Posts Tagged ‘boilers’

Condensation Inside the Steam Turbine

Sunday, September 8th, 2013

      Did you know that water droplets traveling at high velocity can take on the force of bullets?   It can happen, particularly within steam turbines at a power plant during the process of condensation, where steam transforms back into water.

      The last couple of weeks in this blog series we’ve been talking about the steam and water cycle within electric utility power plants, how heat energy is added to water during the boiling process, and how turbines run on the sensible heat energy that lies within the superheated steam vapor supplied by boilers and superheaters.   We learned that without a superheater there is a very real possibility that the steam’s temperature can fall to mere boiling point.

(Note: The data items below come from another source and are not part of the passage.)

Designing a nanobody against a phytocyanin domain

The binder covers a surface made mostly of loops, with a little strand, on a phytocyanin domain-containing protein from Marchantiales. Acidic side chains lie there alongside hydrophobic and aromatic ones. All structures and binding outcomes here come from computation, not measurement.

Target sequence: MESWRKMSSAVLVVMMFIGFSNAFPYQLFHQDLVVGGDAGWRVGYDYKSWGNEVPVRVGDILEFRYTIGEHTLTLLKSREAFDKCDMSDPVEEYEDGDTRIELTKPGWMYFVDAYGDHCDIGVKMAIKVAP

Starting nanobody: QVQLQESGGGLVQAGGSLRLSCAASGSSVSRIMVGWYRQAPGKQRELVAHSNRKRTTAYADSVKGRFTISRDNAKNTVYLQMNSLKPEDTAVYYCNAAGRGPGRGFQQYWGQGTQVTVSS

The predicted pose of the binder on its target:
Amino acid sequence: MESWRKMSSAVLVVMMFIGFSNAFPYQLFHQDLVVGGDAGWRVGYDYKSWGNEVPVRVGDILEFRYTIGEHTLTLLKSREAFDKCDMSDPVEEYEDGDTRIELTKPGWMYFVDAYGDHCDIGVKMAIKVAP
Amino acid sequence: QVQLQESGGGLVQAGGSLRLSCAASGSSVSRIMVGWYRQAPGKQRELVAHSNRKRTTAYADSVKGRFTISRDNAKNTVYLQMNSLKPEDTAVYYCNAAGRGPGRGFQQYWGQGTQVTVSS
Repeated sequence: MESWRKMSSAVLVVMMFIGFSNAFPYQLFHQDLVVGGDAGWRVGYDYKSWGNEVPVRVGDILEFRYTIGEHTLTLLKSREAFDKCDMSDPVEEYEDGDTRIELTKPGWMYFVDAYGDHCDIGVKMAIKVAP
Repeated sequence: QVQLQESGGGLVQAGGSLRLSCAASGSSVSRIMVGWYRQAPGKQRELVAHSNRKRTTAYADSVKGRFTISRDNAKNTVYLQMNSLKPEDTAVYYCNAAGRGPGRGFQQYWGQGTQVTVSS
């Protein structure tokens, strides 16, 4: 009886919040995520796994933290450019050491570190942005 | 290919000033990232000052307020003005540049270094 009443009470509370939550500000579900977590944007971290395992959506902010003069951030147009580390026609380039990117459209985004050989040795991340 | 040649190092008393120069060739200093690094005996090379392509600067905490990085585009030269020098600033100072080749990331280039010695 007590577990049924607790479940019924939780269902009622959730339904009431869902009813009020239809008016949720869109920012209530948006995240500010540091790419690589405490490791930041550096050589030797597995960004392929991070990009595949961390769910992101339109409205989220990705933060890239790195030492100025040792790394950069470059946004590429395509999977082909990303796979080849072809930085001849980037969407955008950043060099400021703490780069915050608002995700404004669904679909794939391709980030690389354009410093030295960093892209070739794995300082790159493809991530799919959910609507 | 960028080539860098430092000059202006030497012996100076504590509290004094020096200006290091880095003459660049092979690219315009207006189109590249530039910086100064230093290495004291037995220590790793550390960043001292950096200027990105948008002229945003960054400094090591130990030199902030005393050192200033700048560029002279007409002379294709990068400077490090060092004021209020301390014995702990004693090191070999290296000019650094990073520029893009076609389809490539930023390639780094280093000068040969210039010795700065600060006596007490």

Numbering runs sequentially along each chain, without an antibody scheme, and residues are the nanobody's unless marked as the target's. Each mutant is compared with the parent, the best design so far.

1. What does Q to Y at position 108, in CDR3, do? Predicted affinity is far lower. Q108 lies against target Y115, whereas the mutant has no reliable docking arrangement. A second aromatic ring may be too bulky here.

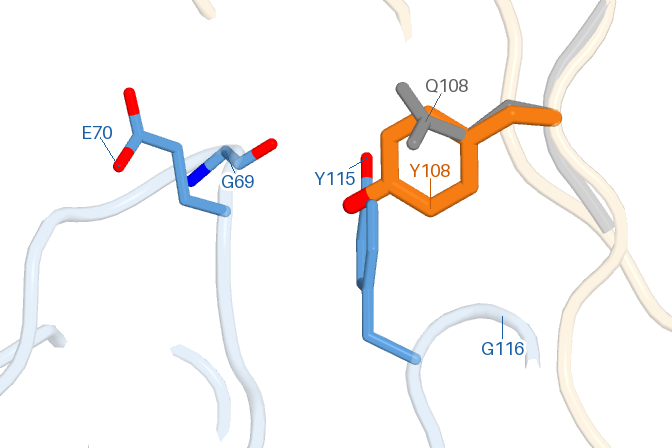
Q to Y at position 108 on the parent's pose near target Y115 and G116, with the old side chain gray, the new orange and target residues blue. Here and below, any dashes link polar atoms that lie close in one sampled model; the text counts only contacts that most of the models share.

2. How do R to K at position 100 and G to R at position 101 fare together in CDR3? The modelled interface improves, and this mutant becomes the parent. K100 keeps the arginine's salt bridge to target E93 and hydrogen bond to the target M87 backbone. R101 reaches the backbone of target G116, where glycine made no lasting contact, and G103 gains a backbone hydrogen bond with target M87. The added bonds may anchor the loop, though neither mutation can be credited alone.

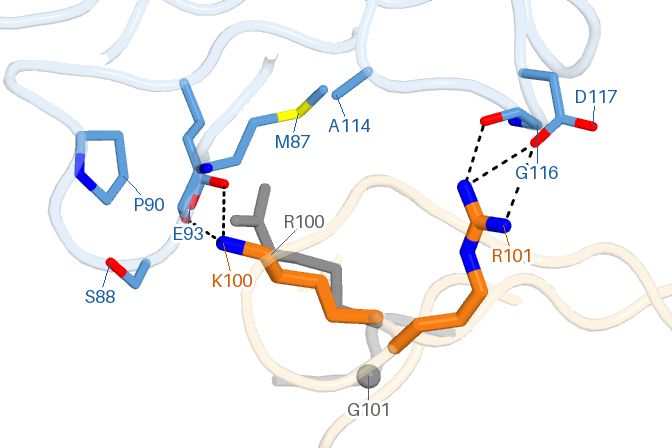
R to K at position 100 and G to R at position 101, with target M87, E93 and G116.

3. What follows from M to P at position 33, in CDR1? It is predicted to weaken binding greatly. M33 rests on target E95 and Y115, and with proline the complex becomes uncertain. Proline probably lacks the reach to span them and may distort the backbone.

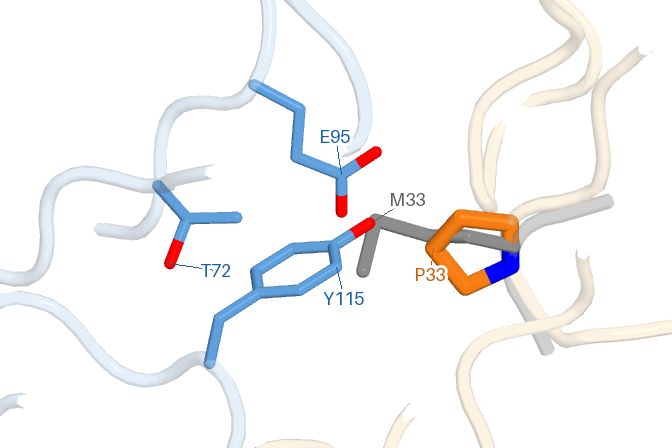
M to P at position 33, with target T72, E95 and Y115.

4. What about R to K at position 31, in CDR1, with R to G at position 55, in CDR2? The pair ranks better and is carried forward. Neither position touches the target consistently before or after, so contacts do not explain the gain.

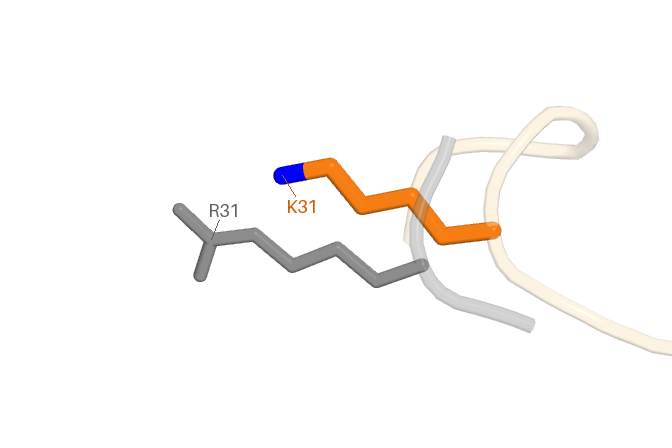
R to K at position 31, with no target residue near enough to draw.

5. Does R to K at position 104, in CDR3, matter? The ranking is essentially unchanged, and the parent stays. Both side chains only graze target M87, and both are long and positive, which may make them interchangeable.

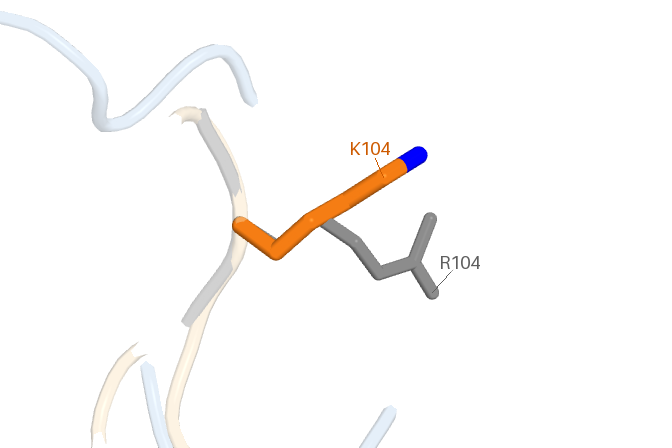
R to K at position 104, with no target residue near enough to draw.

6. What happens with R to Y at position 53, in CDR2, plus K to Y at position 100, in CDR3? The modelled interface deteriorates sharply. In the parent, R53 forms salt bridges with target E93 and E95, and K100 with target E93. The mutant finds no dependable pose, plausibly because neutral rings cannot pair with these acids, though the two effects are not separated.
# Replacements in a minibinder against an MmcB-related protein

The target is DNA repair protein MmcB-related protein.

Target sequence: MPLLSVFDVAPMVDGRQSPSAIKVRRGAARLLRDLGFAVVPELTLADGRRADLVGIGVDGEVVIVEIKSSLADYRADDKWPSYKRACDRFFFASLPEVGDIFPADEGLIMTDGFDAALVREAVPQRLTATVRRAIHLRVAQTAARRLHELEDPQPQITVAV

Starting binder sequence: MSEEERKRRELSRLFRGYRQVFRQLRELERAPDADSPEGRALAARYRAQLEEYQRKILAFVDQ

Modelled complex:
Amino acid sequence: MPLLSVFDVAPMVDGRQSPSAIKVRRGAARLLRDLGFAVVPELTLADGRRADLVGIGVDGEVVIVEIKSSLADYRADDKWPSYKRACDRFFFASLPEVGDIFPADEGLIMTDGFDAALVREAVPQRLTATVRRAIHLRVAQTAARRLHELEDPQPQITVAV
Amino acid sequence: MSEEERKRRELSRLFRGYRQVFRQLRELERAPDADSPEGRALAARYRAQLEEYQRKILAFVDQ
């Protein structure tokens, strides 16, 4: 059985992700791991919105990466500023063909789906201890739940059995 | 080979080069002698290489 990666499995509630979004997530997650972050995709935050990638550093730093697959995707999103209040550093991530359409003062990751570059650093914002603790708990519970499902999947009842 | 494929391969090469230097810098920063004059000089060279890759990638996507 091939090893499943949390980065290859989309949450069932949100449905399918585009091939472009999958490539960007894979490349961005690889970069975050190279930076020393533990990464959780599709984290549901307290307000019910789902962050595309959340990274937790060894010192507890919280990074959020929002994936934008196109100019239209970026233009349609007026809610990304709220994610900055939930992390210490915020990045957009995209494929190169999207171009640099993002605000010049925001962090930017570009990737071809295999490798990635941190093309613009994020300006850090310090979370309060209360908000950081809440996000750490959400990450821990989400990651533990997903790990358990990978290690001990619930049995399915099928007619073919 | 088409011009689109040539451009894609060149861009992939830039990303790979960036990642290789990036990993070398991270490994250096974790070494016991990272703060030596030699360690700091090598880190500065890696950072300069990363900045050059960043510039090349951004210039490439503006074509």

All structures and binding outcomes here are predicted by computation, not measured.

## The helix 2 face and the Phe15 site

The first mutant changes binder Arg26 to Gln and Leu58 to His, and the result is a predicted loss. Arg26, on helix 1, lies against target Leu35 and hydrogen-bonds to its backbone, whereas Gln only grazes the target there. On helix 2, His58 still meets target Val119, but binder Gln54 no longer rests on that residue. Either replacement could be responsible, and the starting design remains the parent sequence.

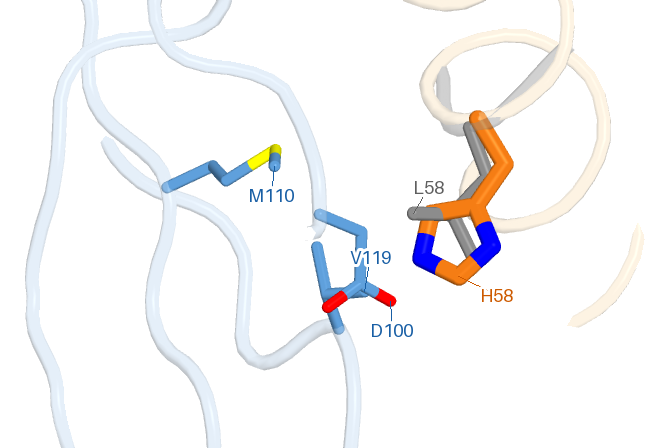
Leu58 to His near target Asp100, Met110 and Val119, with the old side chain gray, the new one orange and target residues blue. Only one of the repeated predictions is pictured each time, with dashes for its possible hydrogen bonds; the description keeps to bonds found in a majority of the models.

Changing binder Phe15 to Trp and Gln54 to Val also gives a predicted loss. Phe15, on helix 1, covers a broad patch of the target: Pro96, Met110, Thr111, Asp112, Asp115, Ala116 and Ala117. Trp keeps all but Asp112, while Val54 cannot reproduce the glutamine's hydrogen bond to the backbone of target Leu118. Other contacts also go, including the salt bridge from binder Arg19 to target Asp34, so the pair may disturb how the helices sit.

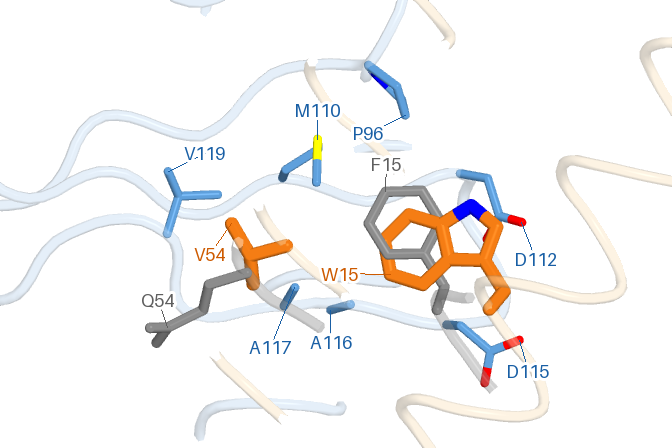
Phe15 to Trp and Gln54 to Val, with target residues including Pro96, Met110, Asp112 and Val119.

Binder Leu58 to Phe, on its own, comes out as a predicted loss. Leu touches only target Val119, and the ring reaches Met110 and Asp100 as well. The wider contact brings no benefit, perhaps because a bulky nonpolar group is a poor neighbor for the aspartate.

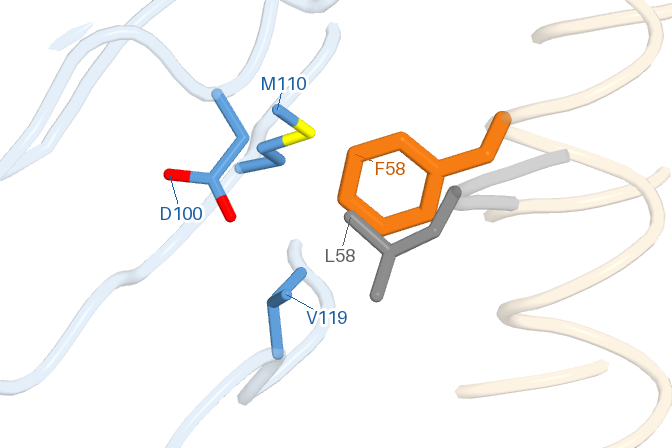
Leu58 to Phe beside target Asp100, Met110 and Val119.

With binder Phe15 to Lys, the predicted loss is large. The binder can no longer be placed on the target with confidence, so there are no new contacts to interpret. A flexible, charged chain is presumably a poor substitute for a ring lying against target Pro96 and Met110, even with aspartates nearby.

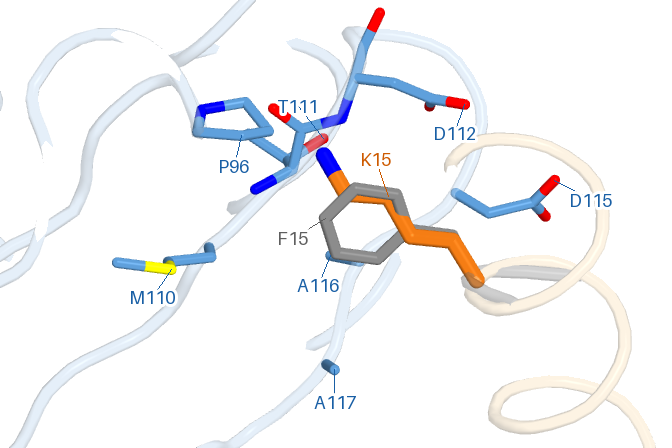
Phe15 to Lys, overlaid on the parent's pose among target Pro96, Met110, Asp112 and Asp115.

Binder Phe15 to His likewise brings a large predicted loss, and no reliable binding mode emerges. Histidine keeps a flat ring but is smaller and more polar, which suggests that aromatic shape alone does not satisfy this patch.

      When steam returns to boiling point temperature an undesirable situation is created.  The steam begins to condense into water within the turbine.   To understand how this happens, let’s return to our graph from last week.   It illustrates the situation when there’s no superheater present in the power plant’s steam cycle.

Coal Power Plant Training

Figure 1


      After consuming all the sensible heat energy in phase C in Figure 1, the only heat energy which remains available to the turbine is the latent heat energy in phase B.   If you recall from past blog articles, latent heat energy is the energy added to the boiler water to initiate the building of steam.   As the turbine consumes this final source of heat energy, the steam begins a process of condensation while it flows through the turbine.   You can think of condensing as a process that is opposite to boiling.   During condensation, steam changes back into water as latent heat energy is consumed by the turbine.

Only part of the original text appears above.